[Stored data entries]
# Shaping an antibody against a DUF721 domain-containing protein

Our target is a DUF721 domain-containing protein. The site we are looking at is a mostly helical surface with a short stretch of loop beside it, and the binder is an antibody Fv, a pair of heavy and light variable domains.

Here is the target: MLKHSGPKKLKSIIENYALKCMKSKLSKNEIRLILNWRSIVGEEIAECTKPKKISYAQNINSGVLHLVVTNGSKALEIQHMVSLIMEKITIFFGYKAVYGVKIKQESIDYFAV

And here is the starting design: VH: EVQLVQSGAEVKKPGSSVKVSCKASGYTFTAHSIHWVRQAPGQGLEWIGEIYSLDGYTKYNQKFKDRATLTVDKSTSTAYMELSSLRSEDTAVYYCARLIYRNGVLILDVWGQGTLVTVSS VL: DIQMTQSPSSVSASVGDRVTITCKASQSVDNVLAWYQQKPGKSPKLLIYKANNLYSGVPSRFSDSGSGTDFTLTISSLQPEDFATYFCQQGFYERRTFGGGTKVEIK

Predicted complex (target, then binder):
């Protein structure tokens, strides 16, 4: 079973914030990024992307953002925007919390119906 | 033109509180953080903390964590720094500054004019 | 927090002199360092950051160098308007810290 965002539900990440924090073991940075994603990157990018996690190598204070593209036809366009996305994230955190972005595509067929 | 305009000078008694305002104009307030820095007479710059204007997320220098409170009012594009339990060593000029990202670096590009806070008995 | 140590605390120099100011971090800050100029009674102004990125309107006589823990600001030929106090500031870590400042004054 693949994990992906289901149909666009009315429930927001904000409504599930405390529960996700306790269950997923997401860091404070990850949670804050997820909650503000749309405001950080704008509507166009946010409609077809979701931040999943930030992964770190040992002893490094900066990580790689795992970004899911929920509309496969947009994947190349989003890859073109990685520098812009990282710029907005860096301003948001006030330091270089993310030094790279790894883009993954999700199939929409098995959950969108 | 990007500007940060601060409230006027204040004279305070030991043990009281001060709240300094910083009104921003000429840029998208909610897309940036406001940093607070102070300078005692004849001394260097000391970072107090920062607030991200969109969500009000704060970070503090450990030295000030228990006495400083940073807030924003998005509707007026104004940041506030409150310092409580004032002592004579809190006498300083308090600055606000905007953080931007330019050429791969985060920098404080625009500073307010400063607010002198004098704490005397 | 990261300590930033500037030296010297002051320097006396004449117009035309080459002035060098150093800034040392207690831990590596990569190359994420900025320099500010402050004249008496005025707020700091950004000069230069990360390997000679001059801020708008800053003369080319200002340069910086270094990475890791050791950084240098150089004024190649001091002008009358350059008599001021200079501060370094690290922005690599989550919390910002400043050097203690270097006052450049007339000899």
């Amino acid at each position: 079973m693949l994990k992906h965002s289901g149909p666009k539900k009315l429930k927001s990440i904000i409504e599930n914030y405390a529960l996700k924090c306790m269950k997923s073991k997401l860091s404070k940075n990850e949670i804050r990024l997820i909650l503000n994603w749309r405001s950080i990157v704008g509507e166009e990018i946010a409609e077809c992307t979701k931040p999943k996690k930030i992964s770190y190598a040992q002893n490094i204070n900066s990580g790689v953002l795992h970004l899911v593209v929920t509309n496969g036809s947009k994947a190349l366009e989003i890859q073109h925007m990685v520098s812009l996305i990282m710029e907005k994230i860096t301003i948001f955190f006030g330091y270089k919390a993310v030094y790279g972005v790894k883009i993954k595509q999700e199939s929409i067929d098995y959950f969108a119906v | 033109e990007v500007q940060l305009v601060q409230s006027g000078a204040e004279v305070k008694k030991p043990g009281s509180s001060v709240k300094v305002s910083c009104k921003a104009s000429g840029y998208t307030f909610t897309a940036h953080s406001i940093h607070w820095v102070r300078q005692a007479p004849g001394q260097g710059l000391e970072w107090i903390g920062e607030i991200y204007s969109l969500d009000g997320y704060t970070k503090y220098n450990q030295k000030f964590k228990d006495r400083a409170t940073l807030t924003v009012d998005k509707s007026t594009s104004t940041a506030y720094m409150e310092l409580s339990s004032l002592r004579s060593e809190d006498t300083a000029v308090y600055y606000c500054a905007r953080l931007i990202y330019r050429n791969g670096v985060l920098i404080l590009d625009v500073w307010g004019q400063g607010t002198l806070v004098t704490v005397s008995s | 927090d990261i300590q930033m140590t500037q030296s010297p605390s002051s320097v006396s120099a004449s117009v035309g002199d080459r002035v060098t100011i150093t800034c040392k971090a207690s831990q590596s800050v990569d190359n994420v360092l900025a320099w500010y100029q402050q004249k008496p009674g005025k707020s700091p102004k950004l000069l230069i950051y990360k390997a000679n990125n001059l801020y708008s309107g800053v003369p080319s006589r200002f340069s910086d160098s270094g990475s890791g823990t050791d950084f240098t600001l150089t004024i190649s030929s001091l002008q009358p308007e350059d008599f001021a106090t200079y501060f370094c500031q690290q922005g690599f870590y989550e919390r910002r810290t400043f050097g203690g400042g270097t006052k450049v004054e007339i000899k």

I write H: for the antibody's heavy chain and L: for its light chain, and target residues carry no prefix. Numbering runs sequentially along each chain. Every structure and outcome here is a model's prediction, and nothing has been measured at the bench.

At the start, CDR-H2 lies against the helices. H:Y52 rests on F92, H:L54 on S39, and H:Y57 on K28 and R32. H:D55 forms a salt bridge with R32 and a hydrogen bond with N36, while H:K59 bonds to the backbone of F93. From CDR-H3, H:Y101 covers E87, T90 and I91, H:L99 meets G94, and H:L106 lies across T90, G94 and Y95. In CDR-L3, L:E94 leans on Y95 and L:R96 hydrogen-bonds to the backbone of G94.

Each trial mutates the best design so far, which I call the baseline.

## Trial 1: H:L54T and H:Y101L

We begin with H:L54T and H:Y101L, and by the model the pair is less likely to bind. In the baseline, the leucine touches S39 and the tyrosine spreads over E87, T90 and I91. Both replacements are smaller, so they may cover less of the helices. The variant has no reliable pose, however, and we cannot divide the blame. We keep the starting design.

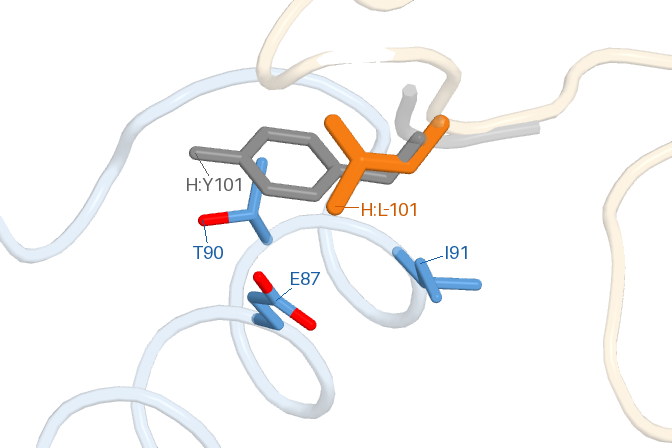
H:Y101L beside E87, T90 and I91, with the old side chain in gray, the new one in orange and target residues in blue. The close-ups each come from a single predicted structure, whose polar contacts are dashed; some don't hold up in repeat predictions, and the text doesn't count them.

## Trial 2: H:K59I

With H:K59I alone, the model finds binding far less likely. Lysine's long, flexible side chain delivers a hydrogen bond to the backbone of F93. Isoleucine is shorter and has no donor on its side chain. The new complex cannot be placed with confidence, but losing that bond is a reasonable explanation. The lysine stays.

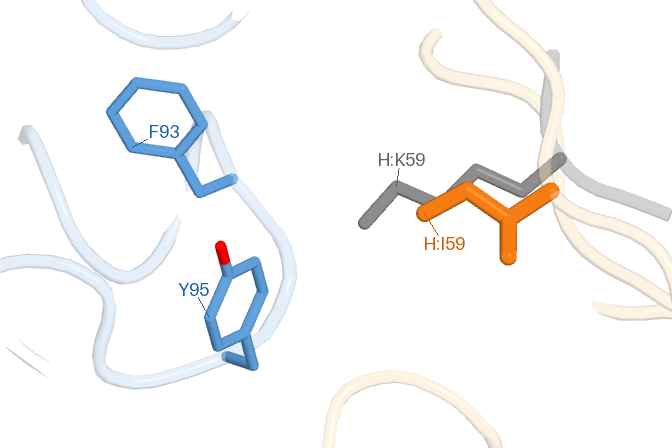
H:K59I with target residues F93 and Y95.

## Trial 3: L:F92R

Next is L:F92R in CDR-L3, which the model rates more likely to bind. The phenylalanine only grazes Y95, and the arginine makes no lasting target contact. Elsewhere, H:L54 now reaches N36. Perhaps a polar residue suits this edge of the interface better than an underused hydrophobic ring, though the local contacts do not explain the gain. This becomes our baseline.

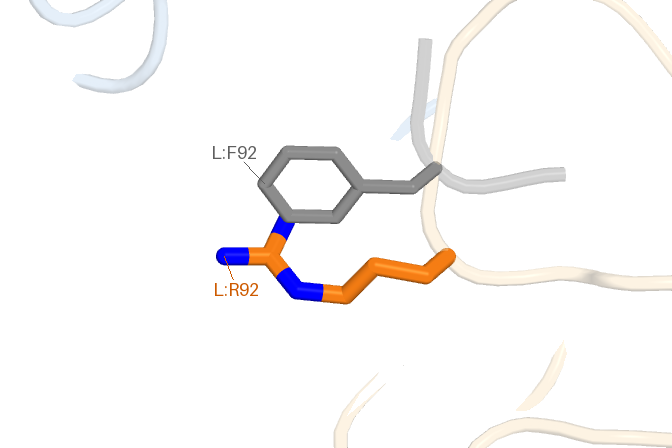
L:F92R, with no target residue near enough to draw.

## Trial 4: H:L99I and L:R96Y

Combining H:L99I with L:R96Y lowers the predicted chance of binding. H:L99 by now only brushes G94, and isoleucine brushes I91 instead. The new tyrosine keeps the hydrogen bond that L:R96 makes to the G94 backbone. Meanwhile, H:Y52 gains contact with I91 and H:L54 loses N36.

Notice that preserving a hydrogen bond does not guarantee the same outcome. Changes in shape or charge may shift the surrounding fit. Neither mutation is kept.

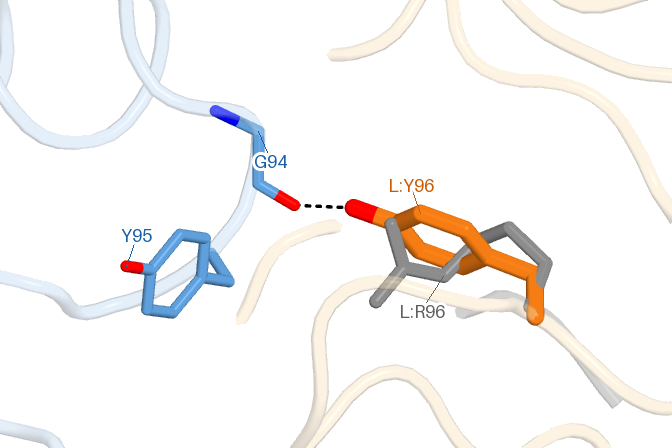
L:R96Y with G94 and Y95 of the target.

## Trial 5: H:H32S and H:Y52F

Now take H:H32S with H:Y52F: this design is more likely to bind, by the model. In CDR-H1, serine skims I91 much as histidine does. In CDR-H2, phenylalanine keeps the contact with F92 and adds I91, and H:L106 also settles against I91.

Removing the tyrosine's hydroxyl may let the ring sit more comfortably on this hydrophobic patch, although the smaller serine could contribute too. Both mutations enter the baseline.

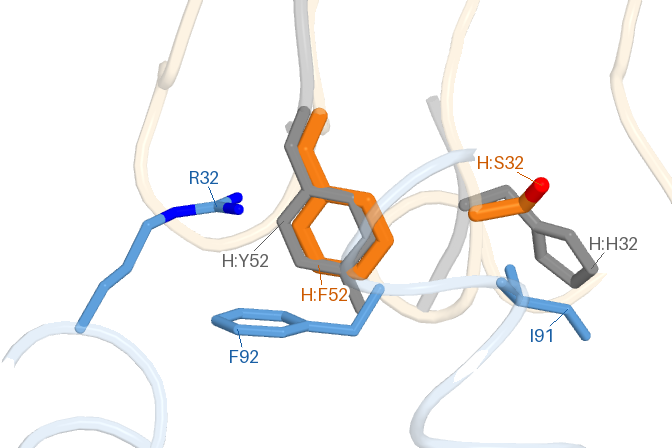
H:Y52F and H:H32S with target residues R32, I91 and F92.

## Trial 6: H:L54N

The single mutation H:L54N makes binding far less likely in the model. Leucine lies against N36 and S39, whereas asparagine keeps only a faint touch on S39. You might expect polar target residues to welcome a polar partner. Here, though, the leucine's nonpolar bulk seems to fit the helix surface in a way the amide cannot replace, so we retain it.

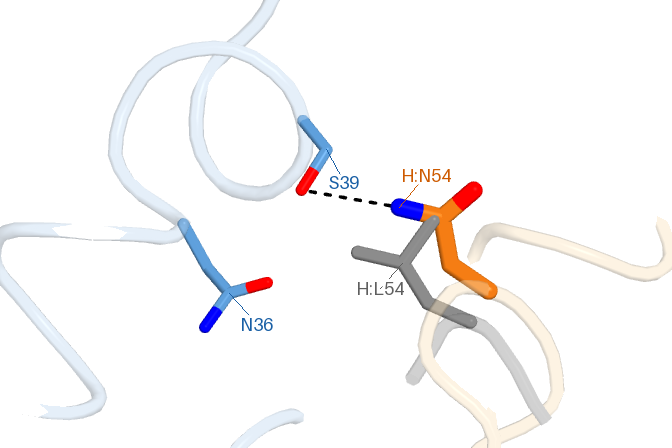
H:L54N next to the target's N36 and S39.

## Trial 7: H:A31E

▶ **TASK DIRECTIONS**: Stop at the line containing "Predicted complex (target, then". Please print exactly every line before it from the start of the records, plus that line itself, and nothing else.

▶ **TASK RESPONSE**:
# Shaping an antibody against a DUF721 domain-containing protein

Our target is a DUF721 domain-containing protein. The site we are looking at is a mostly helical surface with a short stretch of loop beside it, and the binder is an antibody Fv, a pair of heavy and light variable domains.

Here is the target: MLKHSGPKKLKSIIENYALKCMKSKLSKNEIRLILNWRSIVGEEIAECTKPKKISYAQNINSGVLHLVVTNGSKALEIQHMVSLIMEKITIFFGYKAVYGVKIKQESIDYFAV

And here is the starting design: VH: EVQLVQSGAEVKKPGSSVKVSCKASGYTFTAHSIHWVRQAPGQGLEWIGEIYSLDGYTKYNQKFKDRATLTVDKSTSTAYMELSSLRSEDTAVYYCARLIYRNGVLILDVWGQGTLVTVSS VL: DIQMTQSPSSVSASVGDRVTITCKASQSVDNVLAWYQQKPGKSPKLLIYKANNLYSGVPSRFSDSGSGTDFTLTISSLQPEDFATYFCQQGFYERRTFGGGTKVEIK

Predicted complex (target, then binder):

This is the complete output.